**Work to complete**
Find the lines in the records that carry the word "before". Copy each one.

**Data for the task**
((
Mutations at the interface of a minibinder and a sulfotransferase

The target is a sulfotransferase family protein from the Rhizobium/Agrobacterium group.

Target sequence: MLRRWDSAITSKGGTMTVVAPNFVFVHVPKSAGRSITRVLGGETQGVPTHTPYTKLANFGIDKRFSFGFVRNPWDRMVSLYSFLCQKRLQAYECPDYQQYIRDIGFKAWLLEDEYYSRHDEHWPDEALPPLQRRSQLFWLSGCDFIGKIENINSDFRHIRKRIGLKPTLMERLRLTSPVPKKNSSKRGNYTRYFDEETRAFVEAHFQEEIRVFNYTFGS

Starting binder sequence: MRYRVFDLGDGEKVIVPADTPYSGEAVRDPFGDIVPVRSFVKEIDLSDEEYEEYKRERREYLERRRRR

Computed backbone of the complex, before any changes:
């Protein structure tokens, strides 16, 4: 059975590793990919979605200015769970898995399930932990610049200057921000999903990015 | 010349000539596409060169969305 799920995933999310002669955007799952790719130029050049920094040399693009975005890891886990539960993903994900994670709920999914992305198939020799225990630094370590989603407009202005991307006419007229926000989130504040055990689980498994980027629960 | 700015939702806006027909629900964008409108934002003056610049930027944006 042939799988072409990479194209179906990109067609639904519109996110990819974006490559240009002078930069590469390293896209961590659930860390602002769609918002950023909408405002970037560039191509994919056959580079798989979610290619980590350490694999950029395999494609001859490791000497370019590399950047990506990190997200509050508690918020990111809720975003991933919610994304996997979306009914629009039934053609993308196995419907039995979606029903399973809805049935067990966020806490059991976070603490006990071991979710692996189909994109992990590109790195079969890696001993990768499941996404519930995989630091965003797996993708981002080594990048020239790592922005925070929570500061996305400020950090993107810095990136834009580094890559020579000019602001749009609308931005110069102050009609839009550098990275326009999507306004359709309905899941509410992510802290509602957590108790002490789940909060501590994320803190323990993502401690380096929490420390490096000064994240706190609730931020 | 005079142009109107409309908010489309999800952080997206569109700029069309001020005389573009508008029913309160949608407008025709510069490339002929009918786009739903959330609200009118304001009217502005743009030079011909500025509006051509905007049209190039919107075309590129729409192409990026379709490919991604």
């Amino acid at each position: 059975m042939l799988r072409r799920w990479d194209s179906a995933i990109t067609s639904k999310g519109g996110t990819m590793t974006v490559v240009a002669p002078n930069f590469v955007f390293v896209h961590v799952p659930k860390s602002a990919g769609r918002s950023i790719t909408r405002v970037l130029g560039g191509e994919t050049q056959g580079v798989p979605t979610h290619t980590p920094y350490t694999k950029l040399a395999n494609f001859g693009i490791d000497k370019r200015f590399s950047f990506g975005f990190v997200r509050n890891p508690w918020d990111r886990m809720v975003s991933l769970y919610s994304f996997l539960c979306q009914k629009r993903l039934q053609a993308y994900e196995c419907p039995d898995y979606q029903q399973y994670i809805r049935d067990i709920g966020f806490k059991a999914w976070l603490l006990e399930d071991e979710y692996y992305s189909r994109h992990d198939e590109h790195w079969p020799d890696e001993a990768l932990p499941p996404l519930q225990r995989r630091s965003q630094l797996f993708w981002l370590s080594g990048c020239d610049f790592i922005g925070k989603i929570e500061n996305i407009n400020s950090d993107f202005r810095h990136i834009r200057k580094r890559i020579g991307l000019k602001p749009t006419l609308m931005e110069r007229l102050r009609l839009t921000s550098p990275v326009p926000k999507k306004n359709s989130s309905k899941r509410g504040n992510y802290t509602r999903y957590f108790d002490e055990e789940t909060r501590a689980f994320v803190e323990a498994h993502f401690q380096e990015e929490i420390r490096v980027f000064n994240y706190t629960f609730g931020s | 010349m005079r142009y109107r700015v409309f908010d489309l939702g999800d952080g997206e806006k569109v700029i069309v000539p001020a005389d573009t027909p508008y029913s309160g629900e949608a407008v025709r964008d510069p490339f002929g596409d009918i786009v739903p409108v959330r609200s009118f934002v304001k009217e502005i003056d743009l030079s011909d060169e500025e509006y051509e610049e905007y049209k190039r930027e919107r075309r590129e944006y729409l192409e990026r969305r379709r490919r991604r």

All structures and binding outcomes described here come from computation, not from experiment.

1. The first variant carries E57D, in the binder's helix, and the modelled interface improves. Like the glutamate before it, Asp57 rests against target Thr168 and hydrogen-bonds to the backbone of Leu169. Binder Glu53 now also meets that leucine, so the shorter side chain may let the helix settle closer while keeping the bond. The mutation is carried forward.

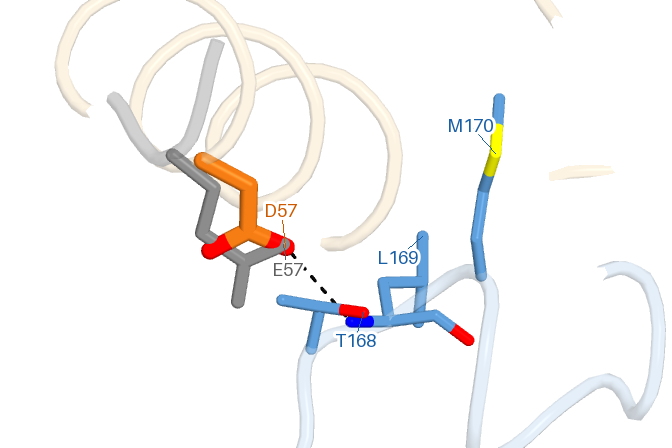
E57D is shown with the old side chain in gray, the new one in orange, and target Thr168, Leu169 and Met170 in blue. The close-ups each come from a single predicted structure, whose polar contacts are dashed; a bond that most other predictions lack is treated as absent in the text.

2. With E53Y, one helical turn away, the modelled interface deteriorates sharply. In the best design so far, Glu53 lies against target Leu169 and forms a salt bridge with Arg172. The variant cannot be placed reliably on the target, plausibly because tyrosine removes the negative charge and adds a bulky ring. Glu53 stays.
))
**Response to this task**
Computed backbone of the complex, before any changes:
1. The first variant carries E57D, in the binder's helix, and the modelled interface improves. Like the glutamate before it, Asp57 rests against target Thr168 and hydrogen-bonds to the backbone of Leu169. Binder Glu53 now also meets that leucine, so the shorter side chain may let the helix settle closer while keeping the bond. The mutation is carried forward.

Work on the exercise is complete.